Wednesday, March 9, 2011
When it comes to writing magazine articles, I'm pretty motivated to get the job done - there are deadlines, editors' expectations, readers' expectations and, yes, a paycheck waiting in the wings.
When it comes to blogging, however, motivation is sometimes harder to come by. There are no deadlines (unless self-imposed), no expectations from editors and no paycheck.
But there are expectations from readers, and that's a huge incentive. When you receive comments, Facebook likes and interaction on a post you've written, doesn't it spur you on to blog more? And when you pick up a client or career opp from your blog, it's a nice confirmation that, hey, this blogging thing might be working out.
Trouble is, it takes time to get on a roll. I've been posting to FitnessWriter.blogspot.com for years, but I've also launched a newer blog called FitnessTestDrive.com, where I try out and blog about fitness equipment, gear, DVDs and apps.
Fitness Test Drive reminds me what it's like to be the new kid on the blogosphere block.
It's tough out there, folks - you've got to build up a readership, outright ask people to tweet your post and push for comments. I get why blogging newbies lose motivation quickly, and I won't deny that my interest has waned on occasion, too.
During one of those times, the strangest thing happened.
One day, I pondered about how to boost my blogging motivation. The next day, I got news that Fitness Test Drive was a finalist in the Best Health Magazine Blog Awards. (Want to vote? Fitness Test Drive is under the "Get Healthy" category.)

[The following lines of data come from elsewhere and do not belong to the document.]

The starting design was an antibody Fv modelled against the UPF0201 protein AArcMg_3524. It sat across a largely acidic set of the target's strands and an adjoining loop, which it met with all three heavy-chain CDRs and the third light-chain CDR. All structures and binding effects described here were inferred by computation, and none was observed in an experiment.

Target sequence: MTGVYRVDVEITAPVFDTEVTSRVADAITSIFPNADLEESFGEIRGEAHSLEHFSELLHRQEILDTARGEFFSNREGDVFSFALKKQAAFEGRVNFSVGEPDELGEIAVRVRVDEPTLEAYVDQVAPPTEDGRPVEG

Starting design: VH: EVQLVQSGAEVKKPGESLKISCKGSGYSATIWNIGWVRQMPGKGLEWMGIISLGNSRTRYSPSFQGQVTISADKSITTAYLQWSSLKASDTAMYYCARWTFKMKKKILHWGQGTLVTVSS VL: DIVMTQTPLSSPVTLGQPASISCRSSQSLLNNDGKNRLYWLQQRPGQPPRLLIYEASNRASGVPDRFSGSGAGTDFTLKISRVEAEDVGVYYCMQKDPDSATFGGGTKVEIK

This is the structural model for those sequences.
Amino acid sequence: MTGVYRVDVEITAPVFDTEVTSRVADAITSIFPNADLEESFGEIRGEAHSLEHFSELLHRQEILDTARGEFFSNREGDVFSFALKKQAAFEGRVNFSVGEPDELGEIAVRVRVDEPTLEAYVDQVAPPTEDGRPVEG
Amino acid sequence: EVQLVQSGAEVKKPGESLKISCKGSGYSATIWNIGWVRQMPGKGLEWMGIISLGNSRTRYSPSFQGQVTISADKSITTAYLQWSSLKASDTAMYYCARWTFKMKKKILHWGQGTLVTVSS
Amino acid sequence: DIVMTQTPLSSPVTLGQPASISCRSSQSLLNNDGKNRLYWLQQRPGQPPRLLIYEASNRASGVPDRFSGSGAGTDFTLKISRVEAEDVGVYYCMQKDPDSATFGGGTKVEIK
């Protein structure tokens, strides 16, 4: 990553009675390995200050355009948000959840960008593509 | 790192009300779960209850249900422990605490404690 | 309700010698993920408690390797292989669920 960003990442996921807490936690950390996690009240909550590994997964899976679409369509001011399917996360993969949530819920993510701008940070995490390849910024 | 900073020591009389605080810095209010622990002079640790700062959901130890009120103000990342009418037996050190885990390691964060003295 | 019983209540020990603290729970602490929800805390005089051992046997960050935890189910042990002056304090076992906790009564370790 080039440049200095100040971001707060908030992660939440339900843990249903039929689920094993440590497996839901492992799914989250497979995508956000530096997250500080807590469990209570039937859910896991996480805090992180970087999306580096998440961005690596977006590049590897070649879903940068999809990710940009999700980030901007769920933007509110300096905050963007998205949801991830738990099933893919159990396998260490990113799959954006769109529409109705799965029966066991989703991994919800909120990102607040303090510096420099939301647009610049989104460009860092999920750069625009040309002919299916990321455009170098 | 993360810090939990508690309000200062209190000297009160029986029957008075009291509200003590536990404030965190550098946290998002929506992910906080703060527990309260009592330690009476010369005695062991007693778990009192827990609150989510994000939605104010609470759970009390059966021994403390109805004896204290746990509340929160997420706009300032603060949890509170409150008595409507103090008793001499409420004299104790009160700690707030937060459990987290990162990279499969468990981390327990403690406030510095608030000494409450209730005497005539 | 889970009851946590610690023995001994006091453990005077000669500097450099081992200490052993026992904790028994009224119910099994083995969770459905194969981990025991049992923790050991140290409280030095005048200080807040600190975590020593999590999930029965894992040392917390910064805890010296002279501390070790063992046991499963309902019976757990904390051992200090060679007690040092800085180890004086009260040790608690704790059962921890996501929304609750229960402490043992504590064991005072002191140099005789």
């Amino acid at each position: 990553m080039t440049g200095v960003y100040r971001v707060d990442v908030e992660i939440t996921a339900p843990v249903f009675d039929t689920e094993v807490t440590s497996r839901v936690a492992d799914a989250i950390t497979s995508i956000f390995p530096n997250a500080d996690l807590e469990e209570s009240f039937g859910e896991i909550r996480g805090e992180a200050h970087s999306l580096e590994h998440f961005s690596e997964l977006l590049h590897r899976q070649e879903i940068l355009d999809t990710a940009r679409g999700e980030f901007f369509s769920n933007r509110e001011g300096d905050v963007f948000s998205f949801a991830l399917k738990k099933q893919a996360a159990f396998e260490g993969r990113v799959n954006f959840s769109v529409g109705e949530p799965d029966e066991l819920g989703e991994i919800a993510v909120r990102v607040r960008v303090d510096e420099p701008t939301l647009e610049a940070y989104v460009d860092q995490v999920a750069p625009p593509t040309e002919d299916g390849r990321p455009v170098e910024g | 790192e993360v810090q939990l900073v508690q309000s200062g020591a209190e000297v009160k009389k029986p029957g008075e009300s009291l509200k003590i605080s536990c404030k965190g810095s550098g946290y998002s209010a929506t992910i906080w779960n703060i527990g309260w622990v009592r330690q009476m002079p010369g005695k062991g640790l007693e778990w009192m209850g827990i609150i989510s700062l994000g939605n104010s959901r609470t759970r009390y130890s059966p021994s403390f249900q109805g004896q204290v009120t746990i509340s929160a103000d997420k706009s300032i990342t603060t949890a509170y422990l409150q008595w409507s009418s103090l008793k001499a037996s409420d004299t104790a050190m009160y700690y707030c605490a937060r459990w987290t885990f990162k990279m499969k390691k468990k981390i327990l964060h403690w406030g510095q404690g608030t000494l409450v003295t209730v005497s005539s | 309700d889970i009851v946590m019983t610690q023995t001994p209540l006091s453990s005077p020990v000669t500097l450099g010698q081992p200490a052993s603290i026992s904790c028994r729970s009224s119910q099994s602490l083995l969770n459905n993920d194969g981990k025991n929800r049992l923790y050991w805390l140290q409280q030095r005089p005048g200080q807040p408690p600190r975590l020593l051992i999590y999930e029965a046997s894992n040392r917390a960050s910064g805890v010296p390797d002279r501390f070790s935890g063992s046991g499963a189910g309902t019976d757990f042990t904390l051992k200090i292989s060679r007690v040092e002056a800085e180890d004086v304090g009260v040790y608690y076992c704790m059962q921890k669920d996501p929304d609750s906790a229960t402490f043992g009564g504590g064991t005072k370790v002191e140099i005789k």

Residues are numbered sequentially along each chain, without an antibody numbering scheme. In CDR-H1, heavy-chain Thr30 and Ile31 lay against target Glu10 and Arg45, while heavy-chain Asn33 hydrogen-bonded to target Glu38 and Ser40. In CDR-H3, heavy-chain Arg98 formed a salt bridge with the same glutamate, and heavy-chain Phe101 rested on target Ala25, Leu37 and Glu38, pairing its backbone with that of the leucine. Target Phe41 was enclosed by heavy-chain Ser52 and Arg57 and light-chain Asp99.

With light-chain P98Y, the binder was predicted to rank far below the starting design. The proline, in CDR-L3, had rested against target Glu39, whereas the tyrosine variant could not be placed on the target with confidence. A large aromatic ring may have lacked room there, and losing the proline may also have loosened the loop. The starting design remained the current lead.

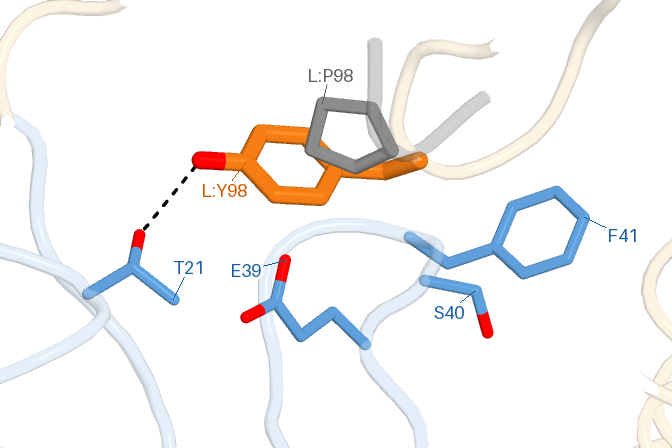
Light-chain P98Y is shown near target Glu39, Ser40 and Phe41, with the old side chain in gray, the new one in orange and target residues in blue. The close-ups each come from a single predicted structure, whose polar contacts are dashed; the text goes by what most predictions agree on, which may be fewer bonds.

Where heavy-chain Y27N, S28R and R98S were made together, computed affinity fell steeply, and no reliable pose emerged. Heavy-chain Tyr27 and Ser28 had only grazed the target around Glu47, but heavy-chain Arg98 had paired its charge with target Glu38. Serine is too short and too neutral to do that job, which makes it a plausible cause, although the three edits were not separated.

Bam! I was back in the game.
I realize that an award nomination is not the most typical way to muster motivation. But it does reinforce what I've always said about blogging: You've got to have a blog to benefit from it. And, most importantly, your readers will benefit from it.
Blogging does open the door to a myriad of opportunities and connections for you and your readers - do you agree? Has it happened to you?

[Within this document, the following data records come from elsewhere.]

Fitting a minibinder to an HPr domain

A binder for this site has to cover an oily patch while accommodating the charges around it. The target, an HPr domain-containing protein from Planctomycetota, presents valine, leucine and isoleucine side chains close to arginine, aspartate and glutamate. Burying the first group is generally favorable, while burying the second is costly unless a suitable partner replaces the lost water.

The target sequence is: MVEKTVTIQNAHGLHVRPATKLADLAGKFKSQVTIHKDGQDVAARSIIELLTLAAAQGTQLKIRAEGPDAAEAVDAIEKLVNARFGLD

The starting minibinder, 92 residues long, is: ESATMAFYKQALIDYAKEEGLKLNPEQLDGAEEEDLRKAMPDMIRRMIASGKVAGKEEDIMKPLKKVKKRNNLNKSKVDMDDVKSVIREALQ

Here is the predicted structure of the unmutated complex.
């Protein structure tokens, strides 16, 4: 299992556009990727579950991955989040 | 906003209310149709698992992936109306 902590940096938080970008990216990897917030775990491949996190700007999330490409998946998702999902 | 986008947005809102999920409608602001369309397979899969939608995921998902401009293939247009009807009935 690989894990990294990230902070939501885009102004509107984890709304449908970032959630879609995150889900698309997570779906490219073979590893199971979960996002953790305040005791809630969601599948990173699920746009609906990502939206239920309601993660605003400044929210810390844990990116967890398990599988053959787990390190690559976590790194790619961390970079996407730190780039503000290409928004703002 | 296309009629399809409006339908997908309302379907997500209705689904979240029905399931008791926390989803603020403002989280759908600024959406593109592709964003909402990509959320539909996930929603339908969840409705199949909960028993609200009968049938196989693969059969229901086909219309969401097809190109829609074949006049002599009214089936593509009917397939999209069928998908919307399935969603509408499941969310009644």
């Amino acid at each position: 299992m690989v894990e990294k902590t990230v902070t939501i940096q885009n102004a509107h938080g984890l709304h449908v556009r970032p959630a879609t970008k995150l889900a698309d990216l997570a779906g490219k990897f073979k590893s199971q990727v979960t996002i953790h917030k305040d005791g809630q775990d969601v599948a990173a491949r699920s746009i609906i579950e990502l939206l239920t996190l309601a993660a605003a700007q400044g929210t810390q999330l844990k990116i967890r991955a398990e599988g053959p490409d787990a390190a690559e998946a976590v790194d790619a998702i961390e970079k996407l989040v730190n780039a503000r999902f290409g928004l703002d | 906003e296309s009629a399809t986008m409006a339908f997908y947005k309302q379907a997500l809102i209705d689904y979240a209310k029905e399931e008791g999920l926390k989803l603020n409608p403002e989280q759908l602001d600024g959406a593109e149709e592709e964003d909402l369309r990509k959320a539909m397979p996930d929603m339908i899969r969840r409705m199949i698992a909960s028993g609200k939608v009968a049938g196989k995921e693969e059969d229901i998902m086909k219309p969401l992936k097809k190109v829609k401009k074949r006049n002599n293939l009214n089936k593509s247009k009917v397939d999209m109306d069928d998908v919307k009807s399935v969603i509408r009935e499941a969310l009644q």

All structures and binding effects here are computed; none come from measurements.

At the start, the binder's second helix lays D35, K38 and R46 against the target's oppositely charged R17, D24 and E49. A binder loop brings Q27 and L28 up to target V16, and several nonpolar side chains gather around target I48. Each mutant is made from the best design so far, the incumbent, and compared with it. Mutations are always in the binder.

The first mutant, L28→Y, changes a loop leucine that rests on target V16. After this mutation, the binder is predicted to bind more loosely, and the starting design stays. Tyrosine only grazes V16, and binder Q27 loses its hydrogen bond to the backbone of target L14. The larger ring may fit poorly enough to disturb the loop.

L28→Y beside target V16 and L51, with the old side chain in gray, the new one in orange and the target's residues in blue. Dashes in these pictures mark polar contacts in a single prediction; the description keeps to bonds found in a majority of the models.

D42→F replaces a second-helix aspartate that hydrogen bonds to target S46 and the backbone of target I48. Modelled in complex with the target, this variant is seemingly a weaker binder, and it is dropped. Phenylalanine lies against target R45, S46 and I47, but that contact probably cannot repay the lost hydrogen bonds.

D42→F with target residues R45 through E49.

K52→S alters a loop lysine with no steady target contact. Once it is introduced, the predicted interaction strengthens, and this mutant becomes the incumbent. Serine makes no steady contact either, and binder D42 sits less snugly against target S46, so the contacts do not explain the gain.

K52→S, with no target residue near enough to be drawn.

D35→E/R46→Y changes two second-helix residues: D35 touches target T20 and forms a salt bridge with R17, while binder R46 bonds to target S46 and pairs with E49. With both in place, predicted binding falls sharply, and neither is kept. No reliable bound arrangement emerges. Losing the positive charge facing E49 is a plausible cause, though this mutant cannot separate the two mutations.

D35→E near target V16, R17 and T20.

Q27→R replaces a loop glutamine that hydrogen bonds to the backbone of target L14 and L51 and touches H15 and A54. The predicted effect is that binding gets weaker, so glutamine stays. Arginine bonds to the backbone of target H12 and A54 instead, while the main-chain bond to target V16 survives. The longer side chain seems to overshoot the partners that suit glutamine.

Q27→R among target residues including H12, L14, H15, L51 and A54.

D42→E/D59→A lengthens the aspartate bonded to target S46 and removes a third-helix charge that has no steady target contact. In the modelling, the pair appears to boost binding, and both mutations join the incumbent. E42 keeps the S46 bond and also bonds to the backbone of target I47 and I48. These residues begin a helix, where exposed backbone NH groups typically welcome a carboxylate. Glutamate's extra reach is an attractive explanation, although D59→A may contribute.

In closing....I'm not going to beg or anything, but would you please, please, please vote in the Best Health Blog Awards (and preferably for my blog). You'll find my blog Fitness Test Drive in the "Get Healthy" category on the voting page.
Monday, January 17, 2011
I like that Facebook is all about "liking."
And it's clearly on purpose that there's no "dislike" button, although sometimes I think a word other than "like" might be more appropriate. For example, someone posts bad news ("Wow, my fave trainer just got fired for indecent exposure"), and others respond with a "like" when what they really mean is, "Hey, man, I feel your pain."

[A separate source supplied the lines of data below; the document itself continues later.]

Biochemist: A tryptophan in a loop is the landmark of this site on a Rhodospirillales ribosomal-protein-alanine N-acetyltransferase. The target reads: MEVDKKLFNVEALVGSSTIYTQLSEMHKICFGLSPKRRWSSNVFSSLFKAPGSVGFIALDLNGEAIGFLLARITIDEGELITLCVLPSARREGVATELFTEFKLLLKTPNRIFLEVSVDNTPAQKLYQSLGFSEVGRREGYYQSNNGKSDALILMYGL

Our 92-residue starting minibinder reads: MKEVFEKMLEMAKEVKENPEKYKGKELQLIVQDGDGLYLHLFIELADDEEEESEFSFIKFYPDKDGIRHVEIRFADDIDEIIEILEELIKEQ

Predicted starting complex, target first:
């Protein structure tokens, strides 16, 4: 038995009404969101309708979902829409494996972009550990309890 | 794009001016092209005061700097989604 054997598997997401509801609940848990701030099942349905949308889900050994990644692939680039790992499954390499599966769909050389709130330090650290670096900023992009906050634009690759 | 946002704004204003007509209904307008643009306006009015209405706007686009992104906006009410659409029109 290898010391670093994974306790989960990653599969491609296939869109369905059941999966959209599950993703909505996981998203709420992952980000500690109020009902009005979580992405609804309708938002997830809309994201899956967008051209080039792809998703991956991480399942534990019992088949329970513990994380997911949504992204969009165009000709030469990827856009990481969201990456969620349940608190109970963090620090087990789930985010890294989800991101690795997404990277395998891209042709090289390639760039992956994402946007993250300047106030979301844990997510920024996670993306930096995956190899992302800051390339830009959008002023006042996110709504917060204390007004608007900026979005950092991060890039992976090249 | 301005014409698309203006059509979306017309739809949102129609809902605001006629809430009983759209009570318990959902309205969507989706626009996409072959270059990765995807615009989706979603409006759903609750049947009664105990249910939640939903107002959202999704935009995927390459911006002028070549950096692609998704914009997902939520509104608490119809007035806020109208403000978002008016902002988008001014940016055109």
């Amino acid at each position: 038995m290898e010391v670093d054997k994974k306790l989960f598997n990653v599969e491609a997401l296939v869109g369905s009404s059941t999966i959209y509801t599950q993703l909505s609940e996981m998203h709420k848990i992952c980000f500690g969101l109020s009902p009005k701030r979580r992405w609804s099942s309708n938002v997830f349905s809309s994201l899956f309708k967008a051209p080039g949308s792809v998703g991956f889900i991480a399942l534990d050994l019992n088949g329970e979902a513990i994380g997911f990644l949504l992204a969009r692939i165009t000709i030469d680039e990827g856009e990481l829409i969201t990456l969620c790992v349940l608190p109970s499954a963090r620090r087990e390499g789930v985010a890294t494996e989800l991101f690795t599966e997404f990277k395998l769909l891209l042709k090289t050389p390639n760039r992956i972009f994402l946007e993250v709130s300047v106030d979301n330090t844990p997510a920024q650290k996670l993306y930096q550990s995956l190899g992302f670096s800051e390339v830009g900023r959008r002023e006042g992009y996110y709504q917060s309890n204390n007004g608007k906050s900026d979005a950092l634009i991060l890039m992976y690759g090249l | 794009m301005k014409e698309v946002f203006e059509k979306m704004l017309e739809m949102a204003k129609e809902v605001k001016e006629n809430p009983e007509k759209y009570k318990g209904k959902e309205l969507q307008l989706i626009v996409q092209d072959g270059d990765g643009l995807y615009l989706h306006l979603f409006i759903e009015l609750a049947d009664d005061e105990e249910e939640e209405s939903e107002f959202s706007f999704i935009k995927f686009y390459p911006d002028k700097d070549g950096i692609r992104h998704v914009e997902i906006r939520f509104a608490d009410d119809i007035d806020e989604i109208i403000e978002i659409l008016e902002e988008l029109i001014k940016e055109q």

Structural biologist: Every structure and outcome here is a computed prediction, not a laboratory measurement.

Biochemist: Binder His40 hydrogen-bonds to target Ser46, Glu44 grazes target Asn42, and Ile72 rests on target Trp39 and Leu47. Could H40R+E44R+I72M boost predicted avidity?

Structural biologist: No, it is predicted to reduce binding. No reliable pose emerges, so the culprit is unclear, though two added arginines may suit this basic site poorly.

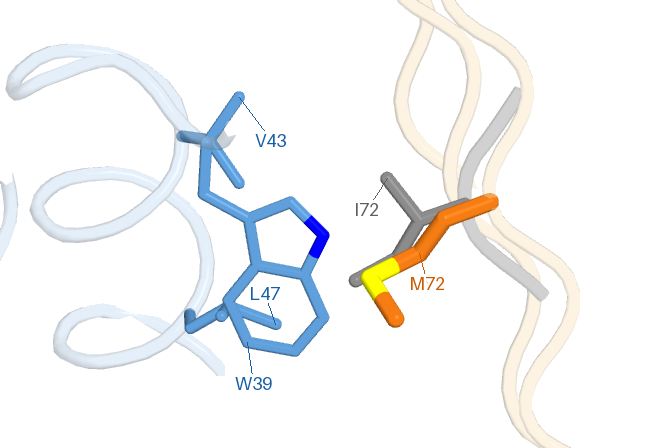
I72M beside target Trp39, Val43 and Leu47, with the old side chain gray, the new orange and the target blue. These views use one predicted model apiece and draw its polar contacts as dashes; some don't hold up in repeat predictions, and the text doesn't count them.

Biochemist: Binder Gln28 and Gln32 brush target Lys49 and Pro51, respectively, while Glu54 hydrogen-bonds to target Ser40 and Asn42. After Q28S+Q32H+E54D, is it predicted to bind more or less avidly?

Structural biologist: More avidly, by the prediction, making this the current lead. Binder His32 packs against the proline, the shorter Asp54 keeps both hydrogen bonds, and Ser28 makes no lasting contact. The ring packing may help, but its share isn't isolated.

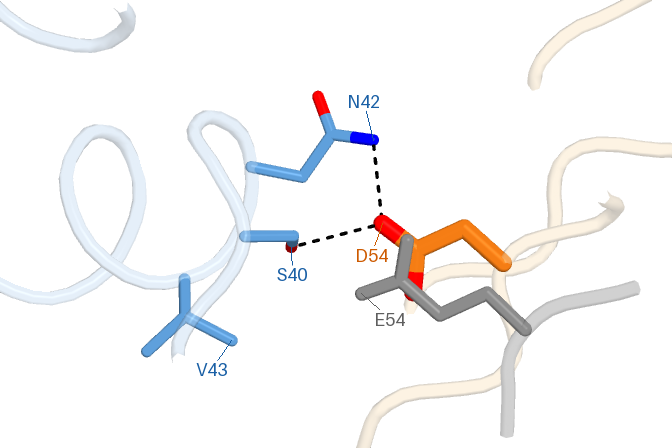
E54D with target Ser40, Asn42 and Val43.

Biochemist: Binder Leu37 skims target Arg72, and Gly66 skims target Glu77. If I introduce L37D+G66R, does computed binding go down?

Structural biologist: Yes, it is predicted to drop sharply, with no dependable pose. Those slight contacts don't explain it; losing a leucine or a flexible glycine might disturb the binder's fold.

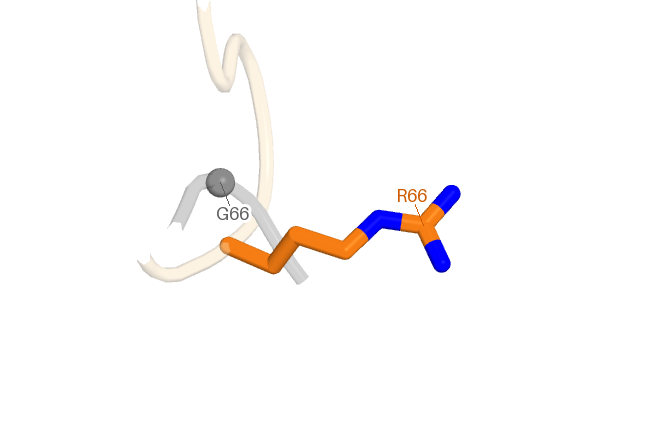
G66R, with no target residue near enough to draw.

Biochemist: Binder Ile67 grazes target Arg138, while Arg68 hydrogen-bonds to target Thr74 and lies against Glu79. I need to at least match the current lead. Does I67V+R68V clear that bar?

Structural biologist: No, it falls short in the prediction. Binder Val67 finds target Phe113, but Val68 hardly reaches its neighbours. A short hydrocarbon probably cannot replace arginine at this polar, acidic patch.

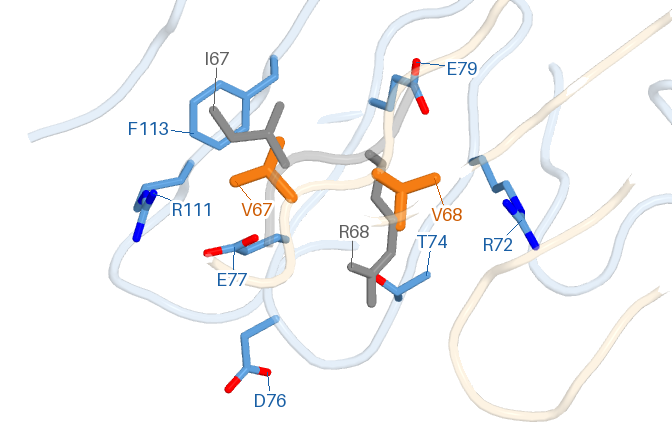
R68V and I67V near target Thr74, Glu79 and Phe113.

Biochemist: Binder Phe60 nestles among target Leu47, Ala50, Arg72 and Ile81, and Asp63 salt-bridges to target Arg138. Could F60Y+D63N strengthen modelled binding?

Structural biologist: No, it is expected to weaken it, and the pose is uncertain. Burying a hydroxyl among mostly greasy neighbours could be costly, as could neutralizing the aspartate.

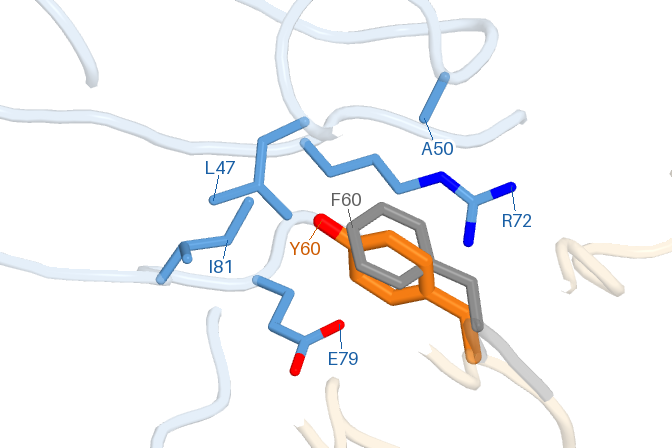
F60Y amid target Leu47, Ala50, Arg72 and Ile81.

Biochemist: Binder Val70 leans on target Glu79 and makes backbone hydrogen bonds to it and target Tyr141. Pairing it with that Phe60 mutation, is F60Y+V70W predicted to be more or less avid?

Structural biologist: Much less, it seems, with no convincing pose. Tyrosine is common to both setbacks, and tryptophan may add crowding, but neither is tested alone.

I like "liking" because it's a mini show of support or a virtual smile/laugh. It's Facebook's version of two thumbs up.
But I always pause before tapping the "like" button - do you?
If you've ever Facebook-liked, you know that it means an inevitable onslaught of off-the-cuff comments and inside jokes from friends of friends about whatever you've liked.
And I don't like it. I prefer to "like" and be done with it.
I'll be the first to admit that I beam a little on the inside when I notice the "likes" and comments tallying up on a post I've dropped into Facebook. It's nice to be recognized, even if it's just a fleeting, virtual nod.
And that's what Facebook is so good at: Shamelessly exposing that we all like to be liked.
So when I'm at a party listening as non-Facebookers wave away the social network for being a waste of time, I nod with as much understanding as I can muster. You know what, it's not for everyone...
But I log onto Facebook as part of my job. It gives me instant access to a network where I can cheer on a colleague or friend, encourage professional recognition and motivate fitness participants to exercise - all with that ubiquitous "like" link.